Public pleasure gardens were opened in London from the later 17th century; many had previously been parts of large private gardens, so the garden layout already existed. Usually entrance required payment. English nobles were increasingly able to build undefended, hospitable homes equipped with pleasure gardens displaying exotic fauna introduced from the Americas and Indies. Marylebone Gardens was visited by Samuel Pepys on 7 May 1668: "And we abroad to Marrowbone, and there walked in the garden, the first time I ever was there, and a pretty place it is". Cuper's Gardens, on the southern bank of the River Thames, opened in the 1680s. These both expanded their areas greatly in the 18th century, the heyday of the pleasure garden.

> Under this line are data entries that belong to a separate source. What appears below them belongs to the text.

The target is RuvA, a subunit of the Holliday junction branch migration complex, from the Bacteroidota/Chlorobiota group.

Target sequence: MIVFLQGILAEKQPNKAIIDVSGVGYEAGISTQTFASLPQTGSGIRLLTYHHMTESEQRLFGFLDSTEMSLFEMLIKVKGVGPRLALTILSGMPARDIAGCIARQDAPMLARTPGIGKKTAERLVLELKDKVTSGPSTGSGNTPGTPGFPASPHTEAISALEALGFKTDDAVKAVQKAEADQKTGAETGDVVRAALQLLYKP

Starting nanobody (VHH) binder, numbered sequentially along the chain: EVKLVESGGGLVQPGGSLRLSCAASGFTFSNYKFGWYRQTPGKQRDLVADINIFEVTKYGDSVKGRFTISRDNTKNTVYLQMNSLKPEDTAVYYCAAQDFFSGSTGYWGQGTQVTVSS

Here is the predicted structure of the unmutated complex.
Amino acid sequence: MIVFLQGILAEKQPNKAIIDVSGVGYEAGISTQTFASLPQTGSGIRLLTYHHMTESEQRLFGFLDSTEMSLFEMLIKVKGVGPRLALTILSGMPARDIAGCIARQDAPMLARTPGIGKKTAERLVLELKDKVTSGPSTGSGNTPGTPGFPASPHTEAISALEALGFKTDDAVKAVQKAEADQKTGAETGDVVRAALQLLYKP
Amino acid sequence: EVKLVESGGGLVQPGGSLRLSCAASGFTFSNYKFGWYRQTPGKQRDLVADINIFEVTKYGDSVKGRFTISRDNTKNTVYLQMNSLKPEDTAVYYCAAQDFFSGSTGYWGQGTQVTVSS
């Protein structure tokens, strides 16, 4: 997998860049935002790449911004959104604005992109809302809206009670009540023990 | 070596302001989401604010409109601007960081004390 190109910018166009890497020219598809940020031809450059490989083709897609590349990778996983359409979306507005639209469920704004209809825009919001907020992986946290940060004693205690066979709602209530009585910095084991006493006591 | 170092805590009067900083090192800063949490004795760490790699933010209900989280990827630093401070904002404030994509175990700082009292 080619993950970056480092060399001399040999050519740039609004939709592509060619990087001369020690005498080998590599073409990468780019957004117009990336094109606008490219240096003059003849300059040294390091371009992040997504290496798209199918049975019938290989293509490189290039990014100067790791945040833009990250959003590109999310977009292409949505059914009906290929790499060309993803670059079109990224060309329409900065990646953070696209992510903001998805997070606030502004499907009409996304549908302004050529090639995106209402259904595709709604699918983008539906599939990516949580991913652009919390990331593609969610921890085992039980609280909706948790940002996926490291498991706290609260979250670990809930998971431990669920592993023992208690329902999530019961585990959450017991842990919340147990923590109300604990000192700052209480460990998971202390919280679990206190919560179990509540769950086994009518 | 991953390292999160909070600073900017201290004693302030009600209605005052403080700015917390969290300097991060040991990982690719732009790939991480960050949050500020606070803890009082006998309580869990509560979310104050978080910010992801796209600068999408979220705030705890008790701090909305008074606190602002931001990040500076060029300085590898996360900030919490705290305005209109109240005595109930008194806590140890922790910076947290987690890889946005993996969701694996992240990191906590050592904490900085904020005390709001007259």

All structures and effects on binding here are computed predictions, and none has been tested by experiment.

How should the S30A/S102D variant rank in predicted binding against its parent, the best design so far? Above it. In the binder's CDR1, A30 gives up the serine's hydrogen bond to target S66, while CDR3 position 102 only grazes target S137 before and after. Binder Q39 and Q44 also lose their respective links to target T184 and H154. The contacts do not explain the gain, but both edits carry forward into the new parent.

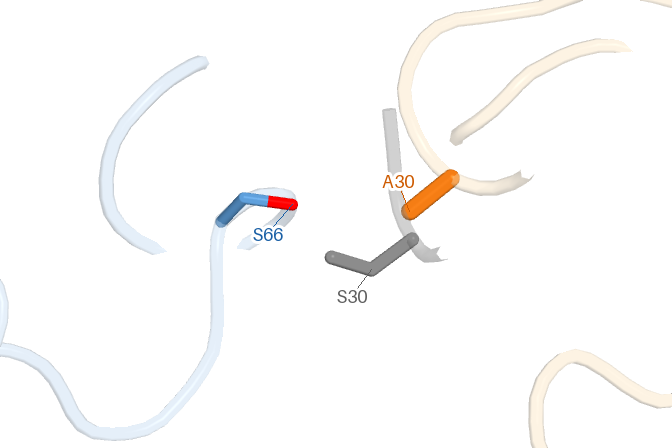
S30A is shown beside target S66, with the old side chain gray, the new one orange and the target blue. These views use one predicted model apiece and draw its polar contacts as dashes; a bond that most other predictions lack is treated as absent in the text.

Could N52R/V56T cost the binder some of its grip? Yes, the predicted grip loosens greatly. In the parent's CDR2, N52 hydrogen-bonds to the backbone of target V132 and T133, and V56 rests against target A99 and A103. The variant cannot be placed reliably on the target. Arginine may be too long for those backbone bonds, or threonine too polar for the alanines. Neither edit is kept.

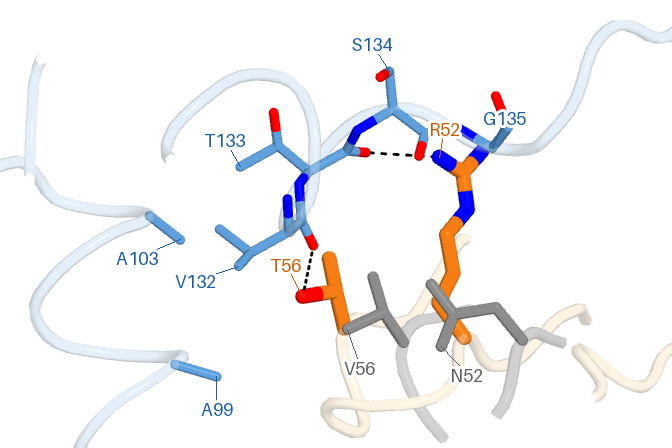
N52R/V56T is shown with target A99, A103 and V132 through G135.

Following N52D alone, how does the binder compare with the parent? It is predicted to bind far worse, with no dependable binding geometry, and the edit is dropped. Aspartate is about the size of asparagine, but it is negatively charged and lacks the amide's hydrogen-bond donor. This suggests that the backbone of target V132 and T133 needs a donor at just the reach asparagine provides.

New openings in the 18th and 19th centuries in London included Cremorne Gardens, Ranelagh Gardens, Royal Surrey Gardens, Vauxhall Gardens and Royal Flora Gardens. Other cities, in England and abroad, acquired their own, such as Holte Bridgman's Apollo Gardens in Birmingham (1740s) and Leeds Royal Park in 1858. Most modern gardens would have been called "pleasure gardens", especially in the 17th and 18th centuries.

Many contained large concert halls, or hosted promenade concerts; some lesser discussed pleasure gardens were home to haberdasheries and harems. A smaller version of a pleasure garden is a tea garden, where visitors may drink tea and stroll.

The rise of the suburban, private garden in the 20th century coincided with and influenced the decline of the public pleasure garden.